● What is needed
Please tally the lines in the material below that contain the word "little", and give the count only.

● Task data
_ _ _ _
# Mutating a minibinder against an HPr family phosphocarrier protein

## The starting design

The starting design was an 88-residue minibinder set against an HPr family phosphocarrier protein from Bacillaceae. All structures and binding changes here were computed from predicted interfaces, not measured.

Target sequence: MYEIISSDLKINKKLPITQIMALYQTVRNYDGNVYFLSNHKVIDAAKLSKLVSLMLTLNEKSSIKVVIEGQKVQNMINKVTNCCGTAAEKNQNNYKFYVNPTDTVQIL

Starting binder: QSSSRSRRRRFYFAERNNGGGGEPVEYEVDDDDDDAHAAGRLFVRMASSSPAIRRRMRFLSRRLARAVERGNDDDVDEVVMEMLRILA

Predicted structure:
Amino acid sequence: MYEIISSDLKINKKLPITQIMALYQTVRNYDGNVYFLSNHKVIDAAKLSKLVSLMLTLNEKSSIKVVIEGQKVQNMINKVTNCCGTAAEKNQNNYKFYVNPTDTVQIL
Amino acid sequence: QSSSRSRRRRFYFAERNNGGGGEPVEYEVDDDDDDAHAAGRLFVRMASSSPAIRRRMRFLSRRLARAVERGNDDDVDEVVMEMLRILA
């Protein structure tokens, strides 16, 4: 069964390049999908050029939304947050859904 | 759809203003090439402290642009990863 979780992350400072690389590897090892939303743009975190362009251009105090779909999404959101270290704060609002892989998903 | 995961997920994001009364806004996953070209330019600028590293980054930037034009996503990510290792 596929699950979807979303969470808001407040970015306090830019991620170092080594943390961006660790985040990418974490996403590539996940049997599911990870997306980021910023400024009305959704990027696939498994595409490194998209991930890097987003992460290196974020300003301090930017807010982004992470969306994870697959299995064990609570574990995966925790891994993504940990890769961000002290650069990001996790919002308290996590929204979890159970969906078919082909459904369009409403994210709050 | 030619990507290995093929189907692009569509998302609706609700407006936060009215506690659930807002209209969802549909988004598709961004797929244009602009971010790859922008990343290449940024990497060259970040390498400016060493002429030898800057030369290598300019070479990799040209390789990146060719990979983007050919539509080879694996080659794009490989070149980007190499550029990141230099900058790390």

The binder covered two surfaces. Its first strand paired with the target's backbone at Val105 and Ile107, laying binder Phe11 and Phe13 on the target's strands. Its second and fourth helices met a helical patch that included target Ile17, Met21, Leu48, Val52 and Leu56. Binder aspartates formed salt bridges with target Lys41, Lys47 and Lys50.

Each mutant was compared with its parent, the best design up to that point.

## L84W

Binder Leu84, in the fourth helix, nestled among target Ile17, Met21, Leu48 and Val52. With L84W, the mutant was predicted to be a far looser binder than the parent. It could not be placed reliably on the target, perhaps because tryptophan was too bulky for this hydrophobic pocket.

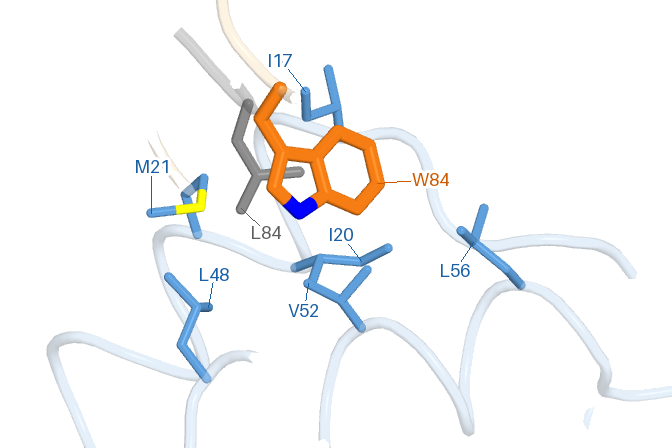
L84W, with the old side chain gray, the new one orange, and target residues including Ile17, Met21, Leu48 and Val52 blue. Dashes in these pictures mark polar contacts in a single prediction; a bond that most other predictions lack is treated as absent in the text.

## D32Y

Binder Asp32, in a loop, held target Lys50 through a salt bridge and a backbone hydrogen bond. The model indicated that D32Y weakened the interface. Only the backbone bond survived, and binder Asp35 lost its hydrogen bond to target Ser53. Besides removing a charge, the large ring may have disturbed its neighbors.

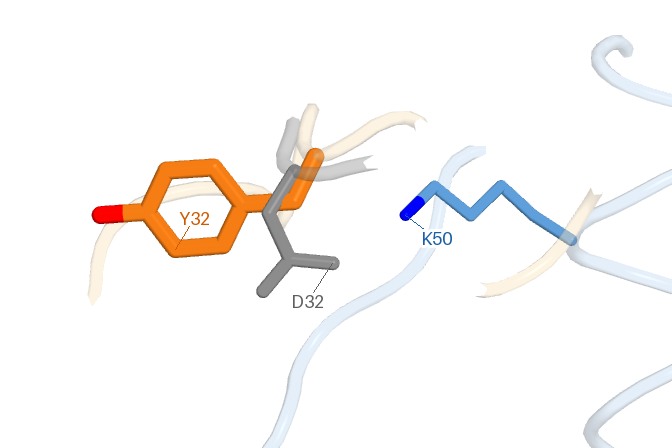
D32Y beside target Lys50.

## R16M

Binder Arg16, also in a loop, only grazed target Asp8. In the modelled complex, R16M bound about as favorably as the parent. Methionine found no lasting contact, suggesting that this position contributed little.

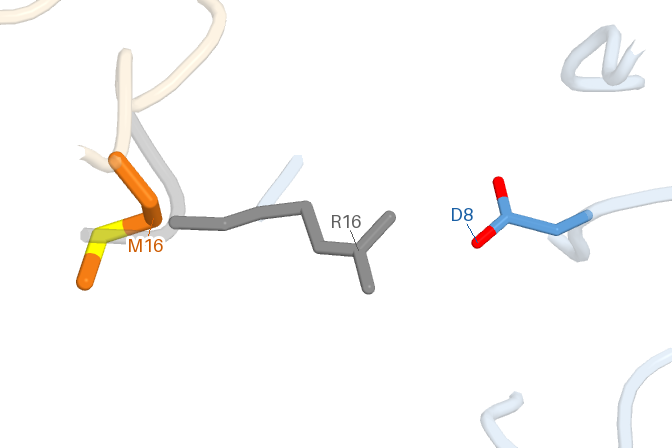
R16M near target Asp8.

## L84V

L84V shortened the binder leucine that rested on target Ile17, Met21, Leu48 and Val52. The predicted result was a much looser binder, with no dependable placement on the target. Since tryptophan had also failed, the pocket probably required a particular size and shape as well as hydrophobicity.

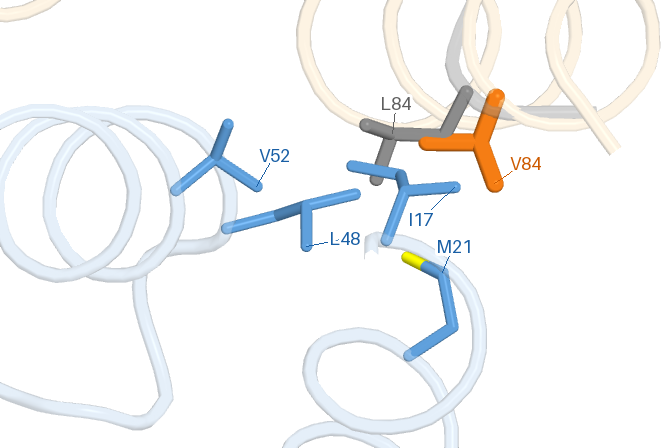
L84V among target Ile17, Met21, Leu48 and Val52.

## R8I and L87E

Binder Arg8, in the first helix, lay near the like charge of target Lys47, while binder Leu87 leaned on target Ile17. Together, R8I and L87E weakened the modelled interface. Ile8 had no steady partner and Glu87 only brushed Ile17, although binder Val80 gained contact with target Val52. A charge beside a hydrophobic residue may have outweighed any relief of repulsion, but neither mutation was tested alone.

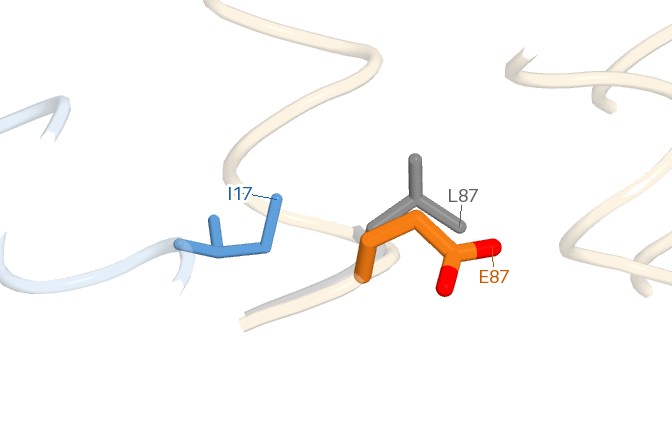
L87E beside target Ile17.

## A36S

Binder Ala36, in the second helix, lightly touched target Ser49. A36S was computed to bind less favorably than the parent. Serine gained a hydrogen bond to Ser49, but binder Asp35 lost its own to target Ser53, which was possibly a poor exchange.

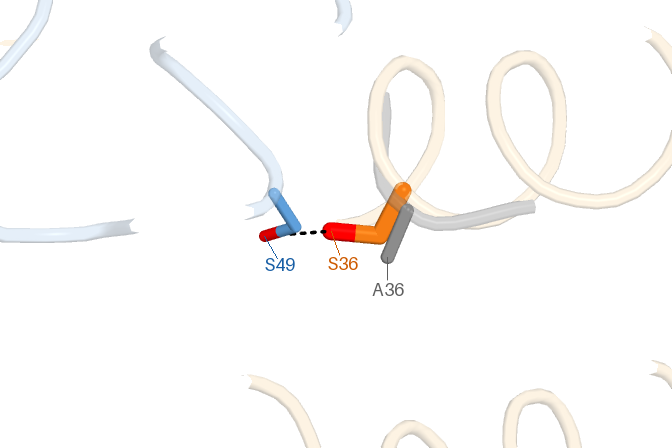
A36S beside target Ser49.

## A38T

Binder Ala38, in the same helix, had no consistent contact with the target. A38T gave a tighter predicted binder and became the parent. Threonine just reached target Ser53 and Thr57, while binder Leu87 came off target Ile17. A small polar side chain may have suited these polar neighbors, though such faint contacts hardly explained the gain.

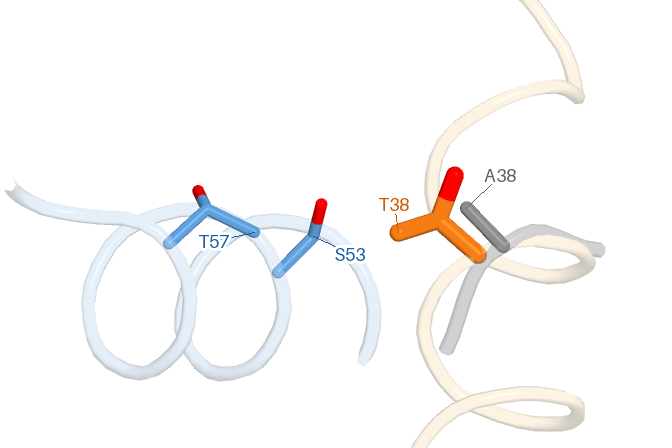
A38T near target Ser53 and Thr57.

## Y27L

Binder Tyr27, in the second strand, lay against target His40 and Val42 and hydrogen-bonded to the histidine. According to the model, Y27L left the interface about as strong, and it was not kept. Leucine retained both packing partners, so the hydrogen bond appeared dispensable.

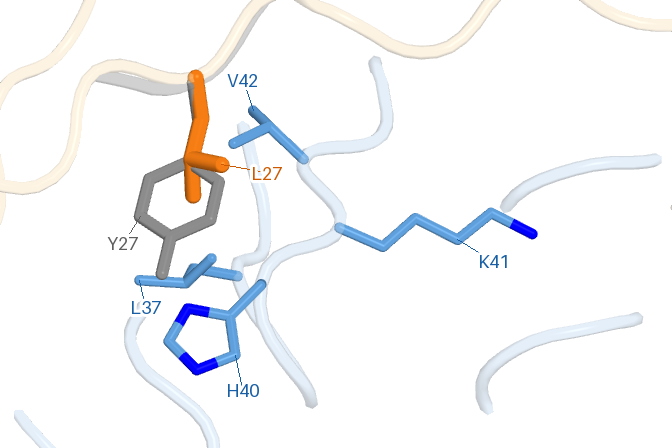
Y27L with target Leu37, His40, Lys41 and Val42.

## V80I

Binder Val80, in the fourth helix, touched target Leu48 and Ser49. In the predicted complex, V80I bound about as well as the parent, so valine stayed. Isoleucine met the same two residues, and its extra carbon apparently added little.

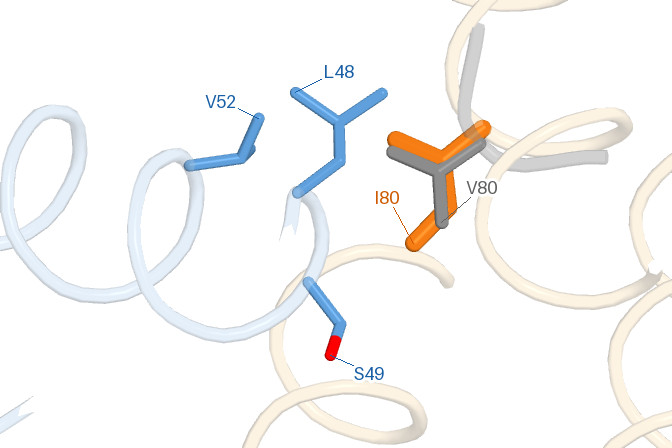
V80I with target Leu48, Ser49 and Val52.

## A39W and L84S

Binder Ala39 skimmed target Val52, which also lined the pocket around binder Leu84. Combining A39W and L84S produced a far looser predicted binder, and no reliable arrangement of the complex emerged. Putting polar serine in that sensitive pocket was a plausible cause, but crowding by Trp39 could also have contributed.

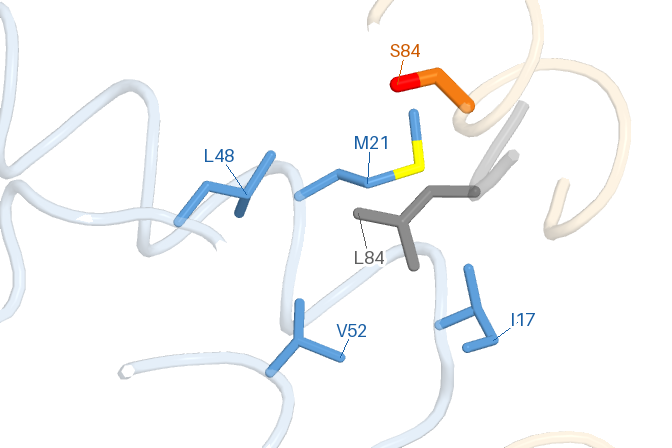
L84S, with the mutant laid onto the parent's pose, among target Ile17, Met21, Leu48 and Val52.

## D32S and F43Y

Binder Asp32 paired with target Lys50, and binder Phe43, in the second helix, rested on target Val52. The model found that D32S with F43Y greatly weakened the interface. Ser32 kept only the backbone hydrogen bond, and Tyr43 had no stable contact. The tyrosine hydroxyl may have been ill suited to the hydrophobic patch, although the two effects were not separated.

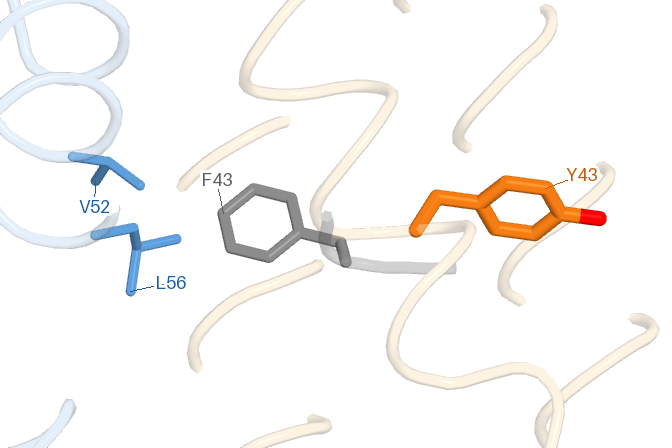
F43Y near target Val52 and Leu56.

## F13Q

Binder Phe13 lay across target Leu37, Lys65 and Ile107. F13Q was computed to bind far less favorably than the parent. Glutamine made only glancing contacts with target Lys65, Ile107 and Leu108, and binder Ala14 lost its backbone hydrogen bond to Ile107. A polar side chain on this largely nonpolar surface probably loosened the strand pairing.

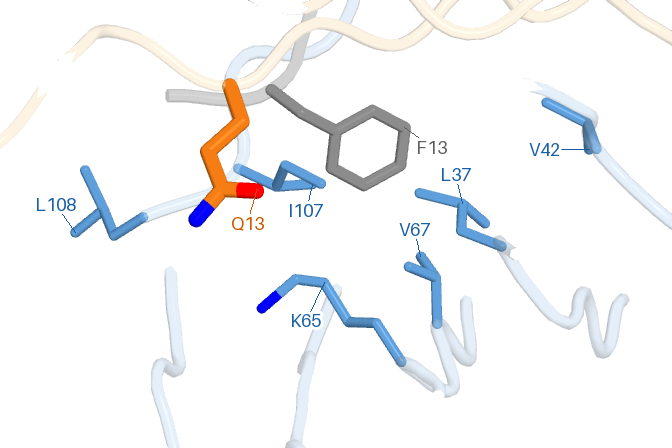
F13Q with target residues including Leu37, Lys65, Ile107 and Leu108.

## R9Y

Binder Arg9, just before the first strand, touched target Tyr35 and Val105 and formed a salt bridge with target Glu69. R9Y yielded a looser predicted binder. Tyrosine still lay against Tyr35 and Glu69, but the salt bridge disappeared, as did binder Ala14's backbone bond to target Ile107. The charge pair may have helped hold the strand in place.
_ _ _ _
● Answer area
2